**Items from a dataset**
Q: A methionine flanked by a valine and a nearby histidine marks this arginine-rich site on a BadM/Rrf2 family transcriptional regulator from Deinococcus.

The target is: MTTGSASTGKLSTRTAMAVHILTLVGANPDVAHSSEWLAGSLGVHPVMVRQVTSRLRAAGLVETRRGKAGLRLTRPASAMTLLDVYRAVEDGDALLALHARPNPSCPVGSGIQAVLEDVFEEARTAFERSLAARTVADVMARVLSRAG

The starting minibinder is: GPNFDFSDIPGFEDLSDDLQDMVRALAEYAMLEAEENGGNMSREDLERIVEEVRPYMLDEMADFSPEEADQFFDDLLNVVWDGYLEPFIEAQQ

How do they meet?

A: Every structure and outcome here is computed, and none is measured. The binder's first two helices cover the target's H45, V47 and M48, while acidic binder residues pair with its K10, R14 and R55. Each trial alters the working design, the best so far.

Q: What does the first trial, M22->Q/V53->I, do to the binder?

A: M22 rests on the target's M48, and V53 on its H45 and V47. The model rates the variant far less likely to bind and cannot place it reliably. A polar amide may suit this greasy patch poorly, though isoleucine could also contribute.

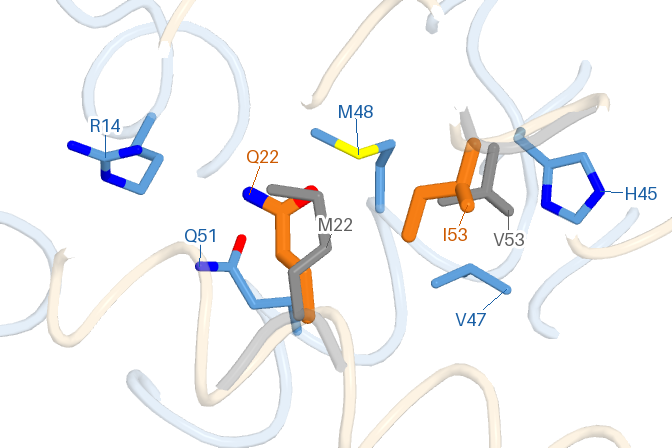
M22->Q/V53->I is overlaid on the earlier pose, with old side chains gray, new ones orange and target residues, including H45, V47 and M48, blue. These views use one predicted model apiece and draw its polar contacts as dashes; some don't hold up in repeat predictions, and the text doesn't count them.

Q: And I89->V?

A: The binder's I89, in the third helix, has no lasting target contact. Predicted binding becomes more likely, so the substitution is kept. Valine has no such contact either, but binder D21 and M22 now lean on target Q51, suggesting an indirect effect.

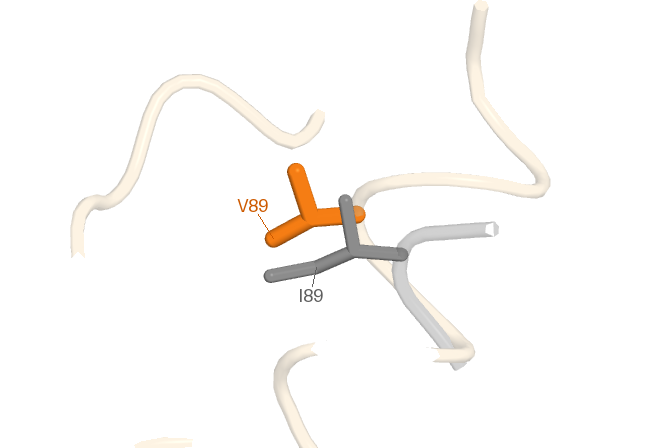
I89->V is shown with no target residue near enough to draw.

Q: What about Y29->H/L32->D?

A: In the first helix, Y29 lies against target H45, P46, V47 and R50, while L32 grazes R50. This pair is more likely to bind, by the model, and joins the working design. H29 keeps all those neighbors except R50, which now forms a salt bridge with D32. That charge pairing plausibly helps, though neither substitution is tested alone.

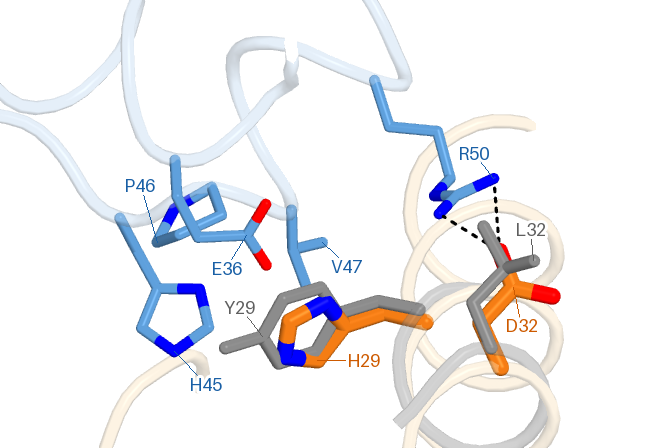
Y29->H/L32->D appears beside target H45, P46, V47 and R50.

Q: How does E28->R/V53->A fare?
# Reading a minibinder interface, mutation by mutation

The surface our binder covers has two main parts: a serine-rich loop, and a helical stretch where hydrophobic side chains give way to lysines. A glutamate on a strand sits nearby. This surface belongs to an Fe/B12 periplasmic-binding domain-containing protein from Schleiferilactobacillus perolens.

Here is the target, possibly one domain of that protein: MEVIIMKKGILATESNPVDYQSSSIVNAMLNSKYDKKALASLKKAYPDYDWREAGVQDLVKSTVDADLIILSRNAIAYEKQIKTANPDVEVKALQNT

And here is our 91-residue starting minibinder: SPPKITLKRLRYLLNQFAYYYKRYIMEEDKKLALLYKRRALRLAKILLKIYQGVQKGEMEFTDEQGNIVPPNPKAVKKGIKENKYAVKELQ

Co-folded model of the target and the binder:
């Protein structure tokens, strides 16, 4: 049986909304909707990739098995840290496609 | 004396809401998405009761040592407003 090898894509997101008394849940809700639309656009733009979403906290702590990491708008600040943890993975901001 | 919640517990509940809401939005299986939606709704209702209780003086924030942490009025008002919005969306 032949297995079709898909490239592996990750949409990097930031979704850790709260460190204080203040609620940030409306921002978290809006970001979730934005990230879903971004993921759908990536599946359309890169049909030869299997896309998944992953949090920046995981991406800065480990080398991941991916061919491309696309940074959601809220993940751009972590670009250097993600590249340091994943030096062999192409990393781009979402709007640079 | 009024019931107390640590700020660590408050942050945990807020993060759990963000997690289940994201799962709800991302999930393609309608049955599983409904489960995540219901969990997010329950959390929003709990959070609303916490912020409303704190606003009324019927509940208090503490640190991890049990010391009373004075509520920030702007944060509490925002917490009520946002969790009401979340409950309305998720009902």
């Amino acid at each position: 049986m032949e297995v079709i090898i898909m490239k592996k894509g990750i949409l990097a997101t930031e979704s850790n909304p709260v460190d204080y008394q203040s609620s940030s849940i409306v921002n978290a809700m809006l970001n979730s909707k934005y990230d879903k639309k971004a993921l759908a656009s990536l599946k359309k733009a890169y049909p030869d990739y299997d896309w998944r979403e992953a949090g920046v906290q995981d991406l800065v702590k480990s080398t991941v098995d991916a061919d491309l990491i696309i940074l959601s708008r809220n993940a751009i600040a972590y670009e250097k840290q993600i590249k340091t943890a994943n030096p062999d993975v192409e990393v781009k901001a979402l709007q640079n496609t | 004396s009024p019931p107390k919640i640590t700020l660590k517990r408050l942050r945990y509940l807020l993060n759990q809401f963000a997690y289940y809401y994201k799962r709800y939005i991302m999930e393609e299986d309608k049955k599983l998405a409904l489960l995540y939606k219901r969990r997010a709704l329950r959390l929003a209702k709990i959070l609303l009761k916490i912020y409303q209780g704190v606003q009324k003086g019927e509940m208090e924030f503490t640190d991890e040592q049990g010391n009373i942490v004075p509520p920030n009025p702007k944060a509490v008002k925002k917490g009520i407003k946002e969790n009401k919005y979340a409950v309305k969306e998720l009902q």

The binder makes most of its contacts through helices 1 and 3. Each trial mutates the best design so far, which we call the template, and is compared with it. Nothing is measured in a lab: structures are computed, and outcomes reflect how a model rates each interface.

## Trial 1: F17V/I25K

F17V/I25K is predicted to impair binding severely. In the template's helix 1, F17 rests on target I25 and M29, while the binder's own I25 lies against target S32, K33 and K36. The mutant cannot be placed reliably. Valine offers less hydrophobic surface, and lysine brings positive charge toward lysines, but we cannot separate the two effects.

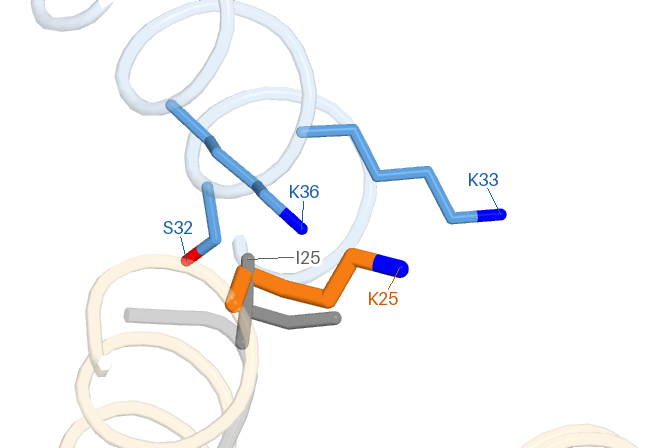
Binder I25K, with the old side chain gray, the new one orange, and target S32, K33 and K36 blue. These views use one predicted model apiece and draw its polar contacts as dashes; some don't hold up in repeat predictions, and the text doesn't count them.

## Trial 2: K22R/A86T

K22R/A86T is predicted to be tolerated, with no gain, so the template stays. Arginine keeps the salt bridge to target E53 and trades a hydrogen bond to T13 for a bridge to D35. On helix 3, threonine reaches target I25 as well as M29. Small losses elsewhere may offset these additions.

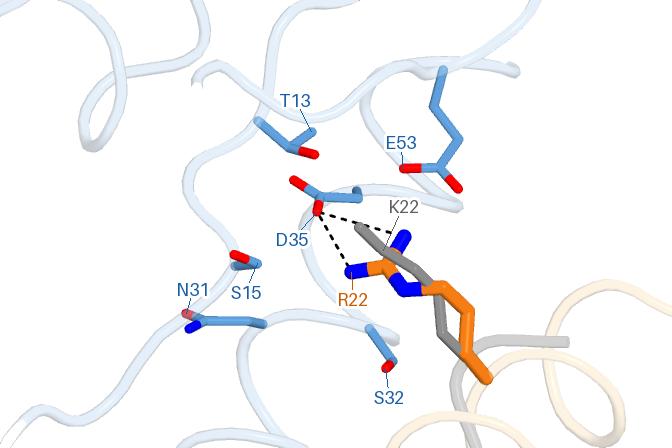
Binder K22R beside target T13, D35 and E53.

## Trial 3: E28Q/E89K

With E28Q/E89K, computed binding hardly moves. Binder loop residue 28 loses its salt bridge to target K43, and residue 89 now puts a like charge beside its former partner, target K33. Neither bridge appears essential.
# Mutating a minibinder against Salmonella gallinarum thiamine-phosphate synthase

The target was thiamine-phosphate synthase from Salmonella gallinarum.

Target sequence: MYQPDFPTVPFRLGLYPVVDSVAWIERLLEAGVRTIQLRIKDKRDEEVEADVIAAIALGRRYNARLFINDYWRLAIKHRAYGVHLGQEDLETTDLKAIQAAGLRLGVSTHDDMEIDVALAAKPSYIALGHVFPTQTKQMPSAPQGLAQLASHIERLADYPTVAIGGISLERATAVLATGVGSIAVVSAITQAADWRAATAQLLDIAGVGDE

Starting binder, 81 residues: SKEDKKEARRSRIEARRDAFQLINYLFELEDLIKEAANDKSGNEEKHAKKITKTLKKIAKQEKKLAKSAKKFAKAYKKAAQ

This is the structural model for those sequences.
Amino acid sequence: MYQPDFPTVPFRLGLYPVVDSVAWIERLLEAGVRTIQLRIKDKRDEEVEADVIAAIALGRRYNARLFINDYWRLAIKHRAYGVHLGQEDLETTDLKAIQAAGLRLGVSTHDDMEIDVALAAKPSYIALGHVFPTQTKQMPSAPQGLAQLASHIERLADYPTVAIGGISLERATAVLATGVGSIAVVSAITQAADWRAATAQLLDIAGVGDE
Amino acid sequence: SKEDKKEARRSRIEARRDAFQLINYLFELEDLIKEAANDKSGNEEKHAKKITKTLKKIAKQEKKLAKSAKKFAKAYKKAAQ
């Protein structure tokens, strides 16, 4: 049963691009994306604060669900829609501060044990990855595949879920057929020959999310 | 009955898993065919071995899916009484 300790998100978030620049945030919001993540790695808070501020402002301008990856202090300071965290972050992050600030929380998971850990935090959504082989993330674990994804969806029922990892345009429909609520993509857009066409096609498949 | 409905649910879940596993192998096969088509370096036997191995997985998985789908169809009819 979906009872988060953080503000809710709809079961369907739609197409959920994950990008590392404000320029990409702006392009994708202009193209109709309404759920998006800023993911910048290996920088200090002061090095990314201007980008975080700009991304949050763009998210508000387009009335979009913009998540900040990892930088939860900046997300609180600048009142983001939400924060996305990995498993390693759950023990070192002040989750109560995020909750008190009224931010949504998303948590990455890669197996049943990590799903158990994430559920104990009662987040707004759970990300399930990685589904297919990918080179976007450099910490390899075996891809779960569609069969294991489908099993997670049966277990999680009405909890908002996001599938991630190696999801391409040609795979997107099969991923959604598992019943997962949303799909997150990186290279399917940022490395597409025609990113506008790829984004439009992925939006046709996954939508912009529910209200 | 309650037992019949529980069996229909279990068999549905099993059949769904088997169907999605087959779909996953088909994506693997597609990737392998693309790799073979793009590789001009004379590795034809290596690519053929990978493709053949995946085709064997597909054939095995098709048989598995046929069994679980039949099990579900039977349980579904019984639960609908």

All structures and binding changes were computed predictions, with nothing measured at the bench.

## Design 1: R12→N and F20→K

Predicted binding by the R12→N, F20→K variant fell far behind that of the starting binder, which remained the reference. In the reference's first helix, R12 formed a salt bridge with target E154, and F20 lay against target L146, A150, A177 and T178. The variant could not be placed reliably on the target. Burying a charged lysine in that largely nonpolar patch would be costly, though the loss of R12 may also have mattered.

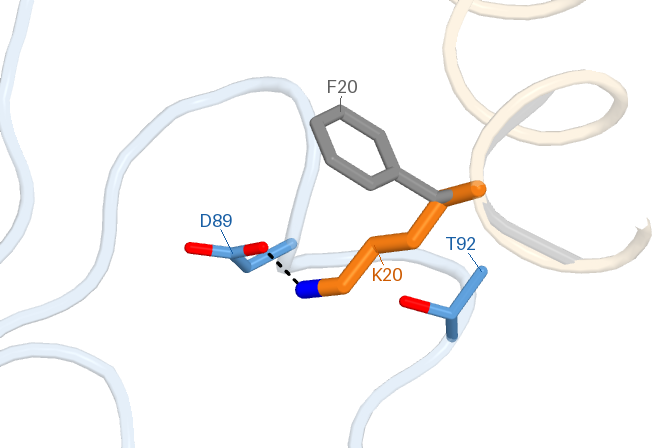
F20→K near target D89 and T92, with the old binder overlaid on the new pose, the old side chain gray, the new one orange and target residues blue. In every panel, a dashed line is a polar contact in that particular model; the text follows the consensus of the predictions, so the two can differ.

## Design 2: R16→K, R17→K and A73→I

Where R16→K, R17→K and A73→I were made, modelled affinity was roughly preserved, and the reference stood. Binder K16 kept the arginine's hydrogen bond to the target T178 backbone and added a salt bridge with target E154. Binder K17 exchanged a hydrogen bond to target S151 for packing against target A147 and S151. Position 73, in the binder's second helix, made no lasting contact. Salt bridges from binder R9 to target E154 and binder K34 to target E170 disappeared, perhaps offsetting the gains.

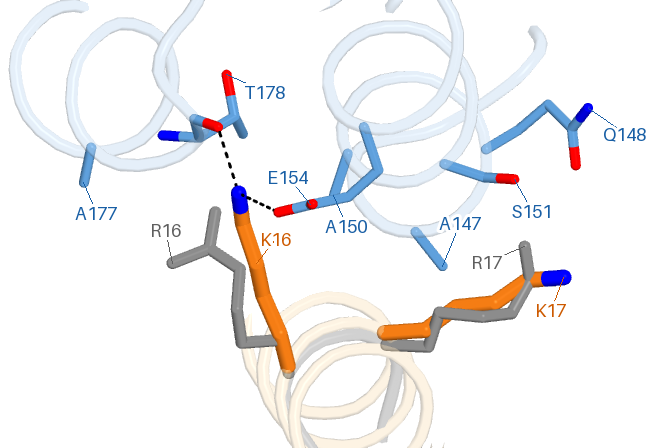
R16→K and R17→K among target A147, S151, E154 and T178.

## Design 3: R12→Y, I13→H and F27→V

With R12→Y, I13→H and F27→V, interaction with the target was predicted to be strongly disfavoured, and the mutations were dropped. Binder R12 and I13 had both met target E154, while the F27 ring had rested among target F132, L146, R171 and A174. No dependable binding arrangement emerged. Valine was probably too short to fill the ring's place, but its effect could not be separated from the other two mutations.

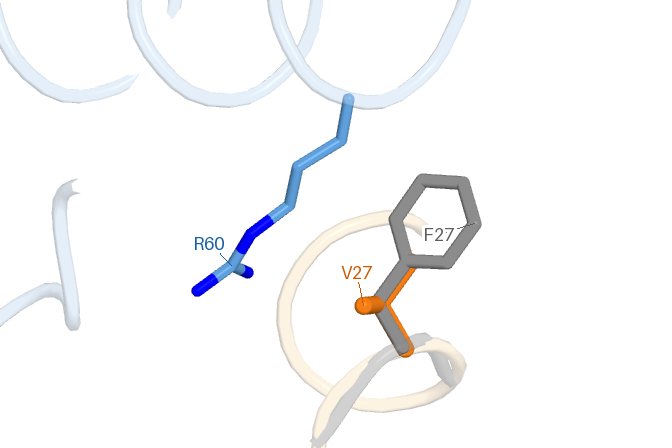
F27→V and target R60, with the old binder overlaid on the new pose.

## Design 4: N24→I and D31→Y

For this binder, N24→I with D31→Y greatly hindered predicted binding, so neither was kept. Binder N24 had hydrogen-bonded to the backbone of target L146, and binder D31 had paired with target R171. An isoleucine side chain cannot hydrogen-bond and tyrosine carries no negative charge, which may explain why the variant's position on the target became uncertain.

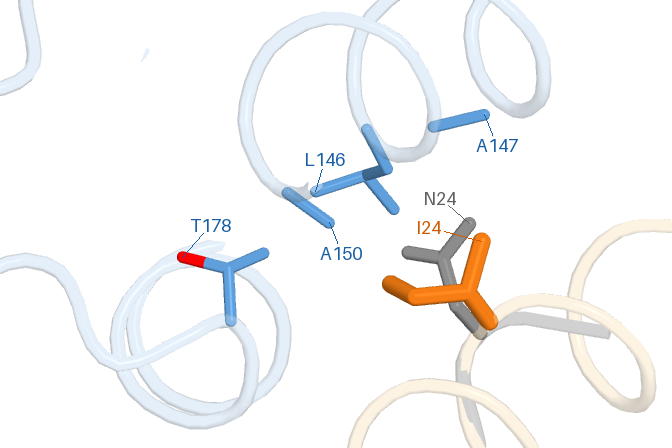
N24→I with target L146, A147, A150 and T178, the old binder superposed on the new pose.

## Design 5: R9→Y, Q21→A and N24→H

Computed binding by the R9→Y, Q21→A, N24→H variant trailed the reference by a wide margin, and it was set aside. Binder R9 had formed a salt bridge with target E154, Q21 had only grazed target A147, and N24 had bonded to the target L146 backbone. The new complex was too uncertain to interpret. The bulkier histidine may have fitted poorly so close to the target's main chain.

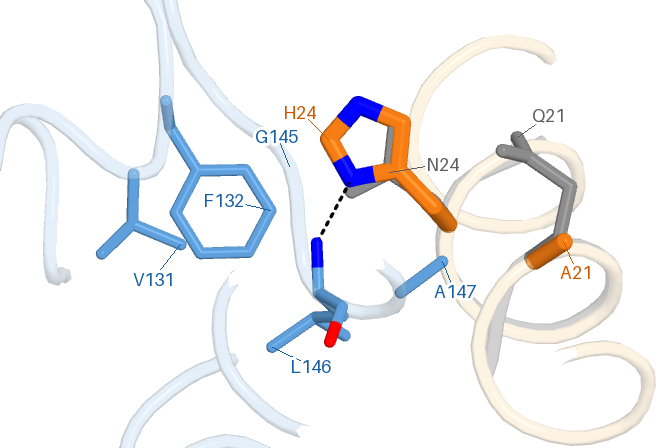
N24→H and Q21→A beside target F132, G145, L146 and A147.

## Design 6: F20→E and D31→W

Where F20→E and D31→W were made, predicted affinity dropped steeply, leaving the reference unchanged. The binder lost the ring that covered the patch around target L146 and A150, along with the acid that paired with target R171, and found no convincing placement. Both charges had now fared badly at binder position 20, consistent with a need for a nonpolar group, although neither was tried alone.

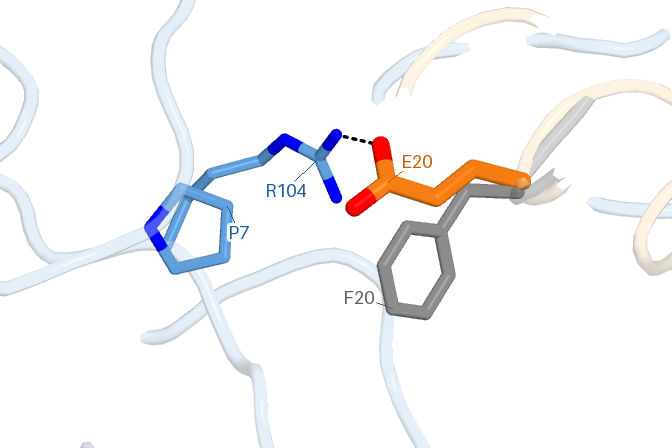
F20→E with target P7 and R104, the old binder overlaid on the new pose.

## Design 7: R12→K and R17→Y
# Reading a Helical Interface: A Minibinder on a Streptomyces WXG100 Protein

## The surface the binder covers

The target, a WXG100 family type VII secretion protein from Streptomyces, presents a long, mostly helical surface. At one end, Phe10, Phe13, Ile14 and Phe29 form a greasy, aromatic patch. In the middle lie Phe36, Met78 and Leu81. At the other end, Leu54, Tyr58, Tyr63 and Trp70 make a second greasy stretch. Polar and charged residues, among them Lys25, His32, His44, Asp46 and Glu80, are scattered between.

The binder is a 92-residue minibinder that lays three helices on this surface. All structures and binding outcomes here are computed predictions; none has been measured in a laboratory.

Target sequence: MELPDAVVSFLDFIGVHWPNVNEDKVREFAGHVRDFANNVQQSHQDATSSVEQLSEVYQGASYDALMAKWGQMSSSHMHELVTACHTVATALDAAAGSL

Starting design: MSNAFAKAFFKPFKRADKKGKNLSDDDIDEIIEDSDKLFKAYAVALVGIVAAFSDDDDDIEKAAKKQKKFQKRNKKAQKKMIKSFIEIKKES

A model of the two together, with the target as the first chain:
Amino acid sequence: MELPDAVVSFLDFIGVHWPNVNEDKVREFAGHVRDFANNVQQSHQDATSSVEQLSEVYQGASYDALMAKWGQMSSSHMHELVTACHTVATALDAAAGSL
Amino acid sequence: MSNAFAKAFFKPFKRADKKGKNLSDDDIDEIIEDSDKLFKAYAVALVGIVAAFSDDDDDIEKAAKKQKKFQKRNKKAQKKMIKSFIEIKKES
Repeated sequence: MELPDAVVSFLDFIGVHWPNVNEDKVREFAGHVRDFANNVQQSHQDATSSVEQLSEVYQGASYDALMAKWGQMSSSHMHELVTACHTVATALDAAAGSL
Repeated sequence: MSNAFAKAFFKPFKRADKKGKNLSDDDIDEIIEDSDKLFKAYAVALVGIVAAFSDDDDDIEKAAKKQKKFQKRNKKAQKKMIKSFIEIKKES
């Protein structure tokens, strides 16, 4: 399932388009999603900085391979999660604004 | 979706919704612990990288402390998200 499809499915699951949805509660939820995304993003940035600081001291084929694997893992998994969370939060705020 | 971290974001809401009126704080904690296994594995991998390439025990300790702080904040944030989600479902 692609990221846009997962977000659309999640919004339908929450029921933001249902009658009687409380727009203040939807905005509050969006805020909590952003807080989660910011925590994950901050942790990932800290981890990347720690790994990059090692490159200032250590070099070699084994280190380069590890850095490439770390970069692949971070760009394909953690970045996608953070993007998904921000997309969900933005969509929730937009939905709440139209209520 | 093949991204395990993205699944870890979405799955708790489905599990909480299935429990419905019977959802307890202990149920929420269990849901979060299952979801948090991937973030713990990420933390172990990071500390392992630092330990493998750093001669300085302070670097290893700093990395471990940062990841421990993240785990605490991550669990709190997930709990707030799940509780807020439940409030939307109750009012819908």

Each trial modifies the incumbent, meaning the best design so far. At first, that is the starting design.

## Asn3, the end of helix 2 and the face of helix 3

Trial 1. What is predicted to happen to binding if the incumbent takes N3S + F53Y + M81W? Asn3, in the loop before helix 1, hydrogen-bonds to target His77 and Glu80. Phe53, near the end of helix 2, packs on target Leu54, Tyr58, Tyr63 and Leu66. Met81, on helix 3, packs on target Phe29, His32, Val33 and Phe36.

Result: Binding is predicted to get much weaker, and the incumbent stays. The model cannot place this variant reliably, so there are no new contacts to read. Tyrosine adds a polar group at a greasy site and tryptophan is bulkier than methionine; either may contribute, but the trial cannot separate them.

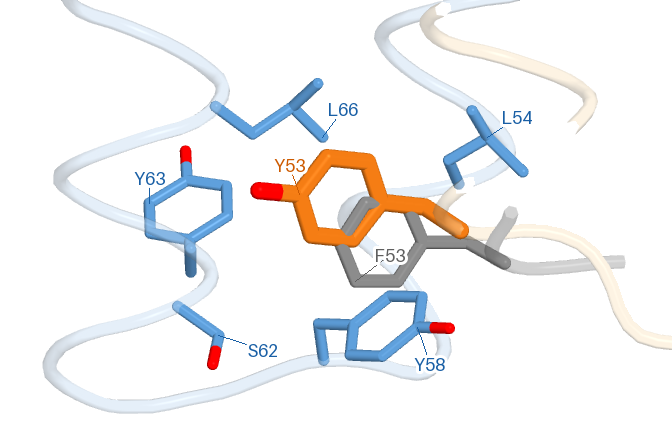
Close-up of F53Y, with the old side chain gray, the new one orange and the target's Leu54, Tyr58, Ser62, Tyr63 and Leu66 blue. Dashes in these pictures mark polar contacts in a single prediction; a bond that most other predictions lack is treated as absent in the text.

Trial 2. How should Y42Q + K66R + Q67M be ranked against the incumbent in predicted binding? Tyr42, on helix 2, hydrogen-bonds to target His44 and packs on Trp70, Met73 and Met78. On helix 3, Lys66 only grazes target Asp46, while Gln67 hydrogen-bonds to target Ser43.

**Work to complete**
Give the count of lines in the records above that hold the string "greasy", and only that count.

**Response to the task**
3